Mahama’s NDC have catalogued a number of incidents of potential voter fraud across the country.

‘In the Binduri constituency of the Upper East Region, many cases of omission have been detected,’ said the NDC leader.

‘At the Narang-Saago Primary School, not a single person out of 444 registered could find their names on the register.’

He alleged that the problem was widespread, with no names listed at two other registration centres in the area despite 428 and 392 people being registered to vote at each polling station.

There were also more than 6,300 names omitted from 18 other centres in the same constituency, according to Mahama, and 2,000 registered voters were missing from the electoral roll in both Jirapa, in the Upper West Region, and Klottey Korle, in Greater Accra.

Meanwhile, the sitting NDC MP for Ashaiman, Ernest Norgbey, claimed to have detected the omission of over 21,000 names from his local register, including his own – a claim refuted by the Electoral Commission.

As well as alleged missing voters, the NDC alleges to have identified cases of voters being registered multiple times.
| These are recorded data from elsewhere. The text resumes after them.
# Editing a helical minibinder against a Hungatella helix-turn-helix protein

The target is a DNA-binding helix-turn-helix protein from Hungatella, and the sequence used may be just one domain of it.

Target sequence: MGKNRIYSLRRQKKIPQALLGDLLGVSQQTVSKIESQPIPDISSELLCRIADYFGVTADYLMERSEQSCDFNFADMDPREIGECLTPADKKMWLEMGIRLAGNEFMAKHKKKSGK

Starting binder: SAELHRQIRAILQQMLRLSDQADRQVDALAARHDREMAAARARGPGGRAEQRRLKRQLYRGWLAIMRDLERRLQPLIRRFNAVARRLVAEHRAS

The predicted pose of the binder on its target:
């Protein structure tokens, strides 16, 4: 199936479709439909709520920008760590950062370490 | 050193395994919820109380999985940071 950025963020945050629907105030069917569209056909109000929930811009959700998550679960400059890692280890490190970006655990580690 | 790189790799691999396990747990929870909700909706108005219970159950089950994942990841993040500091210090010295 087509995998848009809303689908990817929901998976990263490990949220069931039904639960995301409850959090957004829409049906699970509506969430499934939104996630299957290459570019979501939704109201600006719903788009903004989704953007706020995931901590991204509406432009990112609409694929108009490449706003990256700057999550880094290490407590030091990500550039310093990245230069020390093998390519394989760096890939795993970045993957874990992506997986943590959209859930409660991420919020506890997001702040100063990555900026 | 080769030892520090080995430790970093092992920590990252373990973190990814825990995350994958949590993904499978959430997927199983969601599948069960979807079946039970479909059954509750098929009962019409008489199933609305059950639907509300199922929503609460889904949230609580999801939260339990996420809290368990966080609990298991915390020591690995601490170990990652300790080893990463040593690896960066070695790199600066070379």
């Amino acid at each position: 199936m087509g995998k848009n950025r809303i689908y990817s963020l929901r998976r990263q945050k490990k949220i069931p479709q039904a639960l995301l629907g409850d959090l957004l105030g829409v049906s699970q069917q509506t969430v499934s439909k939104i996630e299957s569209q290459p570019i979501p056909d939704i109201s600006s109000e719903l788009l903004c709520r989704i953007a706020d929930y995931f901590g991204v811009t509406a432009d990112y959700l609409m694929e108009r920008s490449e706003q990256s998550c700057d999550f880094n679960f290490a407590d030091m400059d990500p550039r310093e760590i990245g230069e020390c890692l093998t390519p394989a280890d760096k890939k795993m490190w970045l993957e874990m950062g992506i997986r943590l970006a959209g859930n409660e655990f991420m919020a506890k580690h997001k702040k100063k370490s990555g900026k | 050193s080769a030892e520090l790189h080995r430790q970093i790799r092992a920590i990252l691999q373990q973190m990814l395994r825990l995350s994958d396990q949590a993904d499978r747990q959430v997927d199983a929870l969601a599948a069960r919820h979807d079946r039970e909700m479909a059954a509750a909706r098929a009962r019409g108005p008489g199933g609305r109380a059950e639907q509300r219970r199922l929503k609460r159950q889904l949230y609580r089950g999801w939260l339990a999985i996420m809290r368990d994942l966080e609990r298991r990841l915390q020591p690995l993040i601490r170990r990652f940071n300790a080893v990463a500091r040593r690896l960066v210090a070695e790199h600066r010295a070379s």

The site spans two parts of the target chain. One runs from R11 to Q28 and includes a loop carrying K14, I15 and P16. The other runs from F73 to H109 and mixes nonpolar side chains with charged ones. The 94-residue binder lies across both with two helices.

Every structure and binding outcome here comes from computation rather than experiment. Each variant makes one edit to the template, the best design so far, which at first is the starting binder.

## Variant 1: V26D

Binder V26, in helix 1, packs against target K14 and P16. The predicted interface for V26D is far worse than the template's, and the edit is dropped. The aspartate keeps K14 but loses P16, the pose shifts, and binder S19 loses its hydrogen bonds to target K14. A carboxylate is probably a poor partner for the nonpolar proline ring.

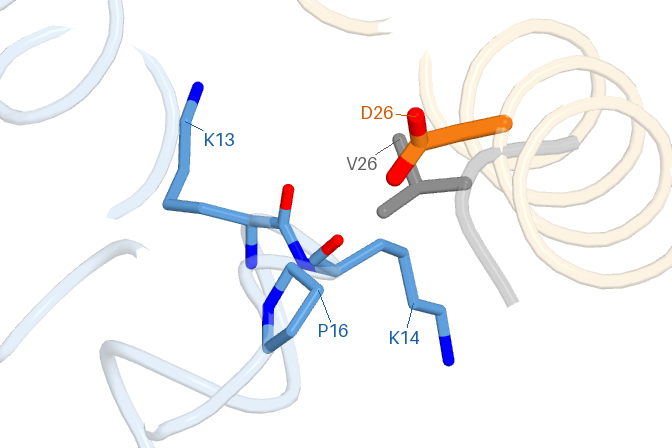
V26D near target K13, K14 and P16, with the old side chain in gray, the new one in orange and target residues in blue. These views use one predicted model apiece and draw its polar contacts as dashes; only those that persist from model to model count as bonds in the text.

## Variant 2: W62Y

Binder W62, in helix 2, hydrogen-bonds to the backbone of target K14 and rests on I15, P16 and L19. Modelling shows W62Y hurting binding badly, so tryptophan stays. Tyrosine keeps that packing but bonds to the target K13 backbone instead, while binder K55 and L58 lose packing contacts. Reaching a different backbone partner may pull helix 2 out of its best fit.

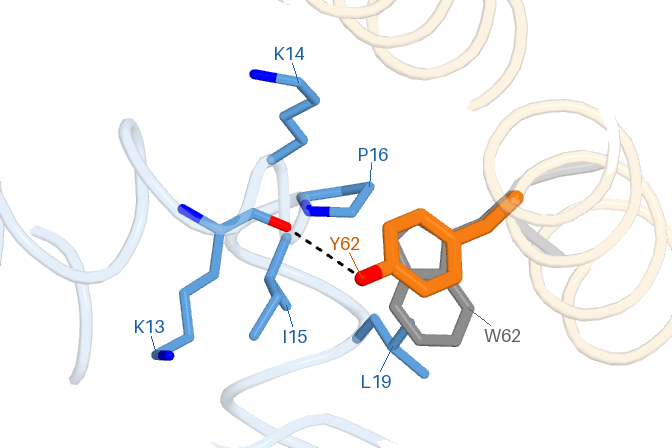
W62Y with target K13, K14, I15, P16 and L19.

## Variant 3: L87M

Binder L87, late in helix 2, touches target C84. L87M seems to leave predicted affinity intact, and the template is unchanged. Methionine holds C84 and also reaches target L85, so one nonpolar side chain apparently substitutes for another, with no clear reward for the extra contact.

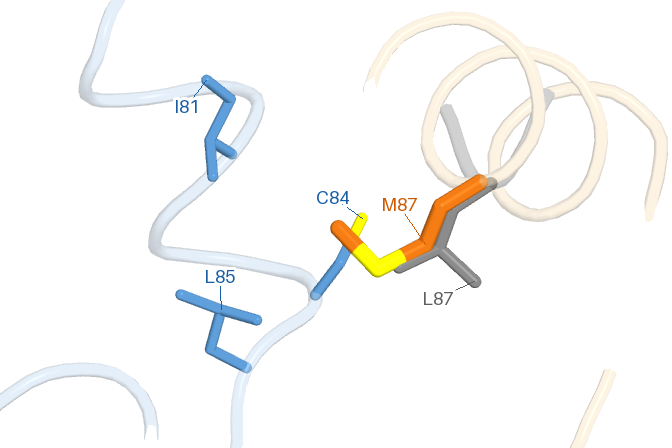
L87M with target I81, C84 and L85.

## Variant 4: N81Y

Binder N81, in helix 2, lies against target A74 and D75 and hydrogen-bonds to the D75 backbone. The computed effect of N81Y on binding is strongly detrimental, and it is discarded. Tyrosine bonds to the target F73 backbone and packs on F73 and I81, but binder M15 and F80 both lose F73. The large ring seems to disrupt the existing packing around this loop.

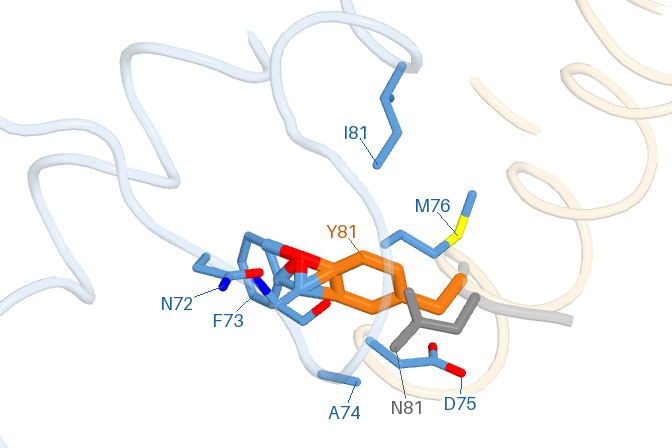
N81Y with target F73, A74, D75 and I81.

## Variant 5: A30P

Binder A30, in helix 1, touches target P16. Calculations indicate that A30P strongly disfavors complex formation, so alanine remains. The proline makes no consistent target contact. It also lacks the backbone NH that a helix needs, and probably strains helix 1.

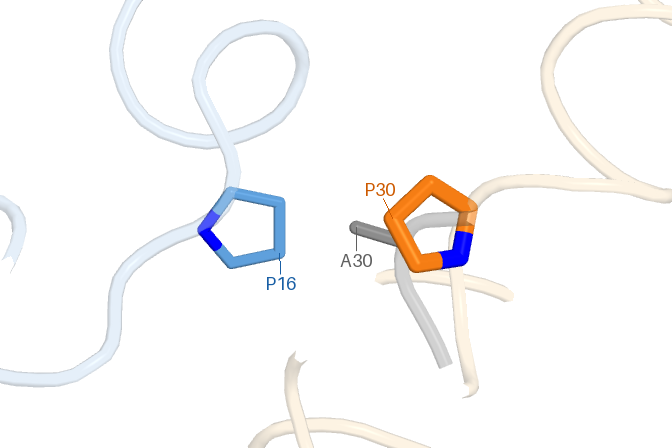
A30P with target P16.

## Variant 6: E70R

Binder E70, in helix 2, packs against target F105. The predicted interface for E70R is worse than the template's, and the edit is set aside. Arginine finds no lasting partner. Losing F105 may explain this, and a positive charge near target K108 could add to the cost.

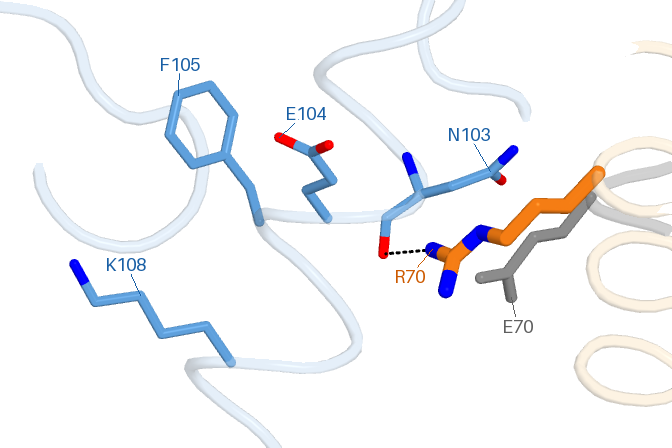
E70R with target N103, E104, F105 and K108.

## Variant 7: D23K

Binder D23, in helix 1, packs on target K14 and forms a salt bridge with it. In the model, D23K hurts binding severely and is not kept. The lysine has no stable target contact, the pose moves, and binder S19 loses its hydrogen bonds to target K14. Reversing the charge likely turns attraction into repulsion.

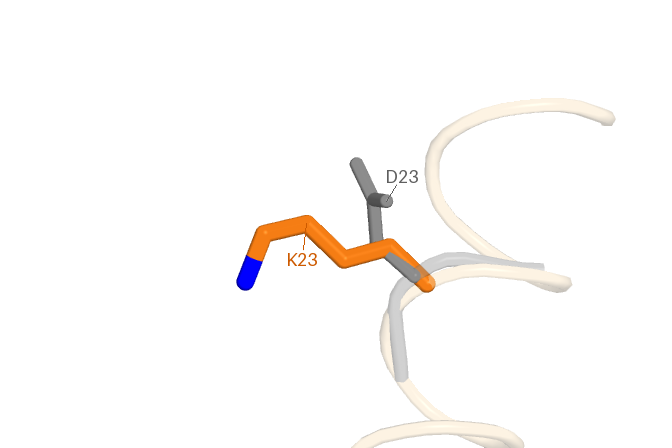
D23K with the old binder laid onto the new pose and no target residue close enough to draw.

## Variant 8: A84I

In Krowor, Greater Accra, it claimed duplicated card numbers were recorded at as many as eight centres, with almost 2,500 people allegedly eligible to vote more than once in the constituency.

The chairperson of the EC, Jean Mensa, has denied accusations that the election is tilted in favour of the incumbent, and said the commission was working to deliver free, fair, and peaceful elections in December.

She urged all the politicians to engage in ‘a decent campaign – a campaign based on policies and programs that will lead to the betterment of our society,’ and promised that, as ‘referees, our role is to arrange and organise an orderly, fair, transparent, peaceful, and credible elections.’

Meanwhile, President Akufo-Addo dismissed concerns about the registration process, which saw nearly 17 million Ghanaians – or around half the total population – registered to vote by the end of registration process in September. (More than 750,000 18-year-olds alone were added to the electoral roll this year.)

President Akufo-Addo said: ‘Each of the elections has seen an improvement on the previous one. And we are looking forward to this year’s passing off peacefully, with characteristic Ghanaian dignity.’

‘All Ghanaians are agreed that we have to work together to ensure that the elections will be transparent, free, fair, safe and credible.’

The December poll will be the eighth election in the West African state 1992, when the country’s Fourth Republic was declared.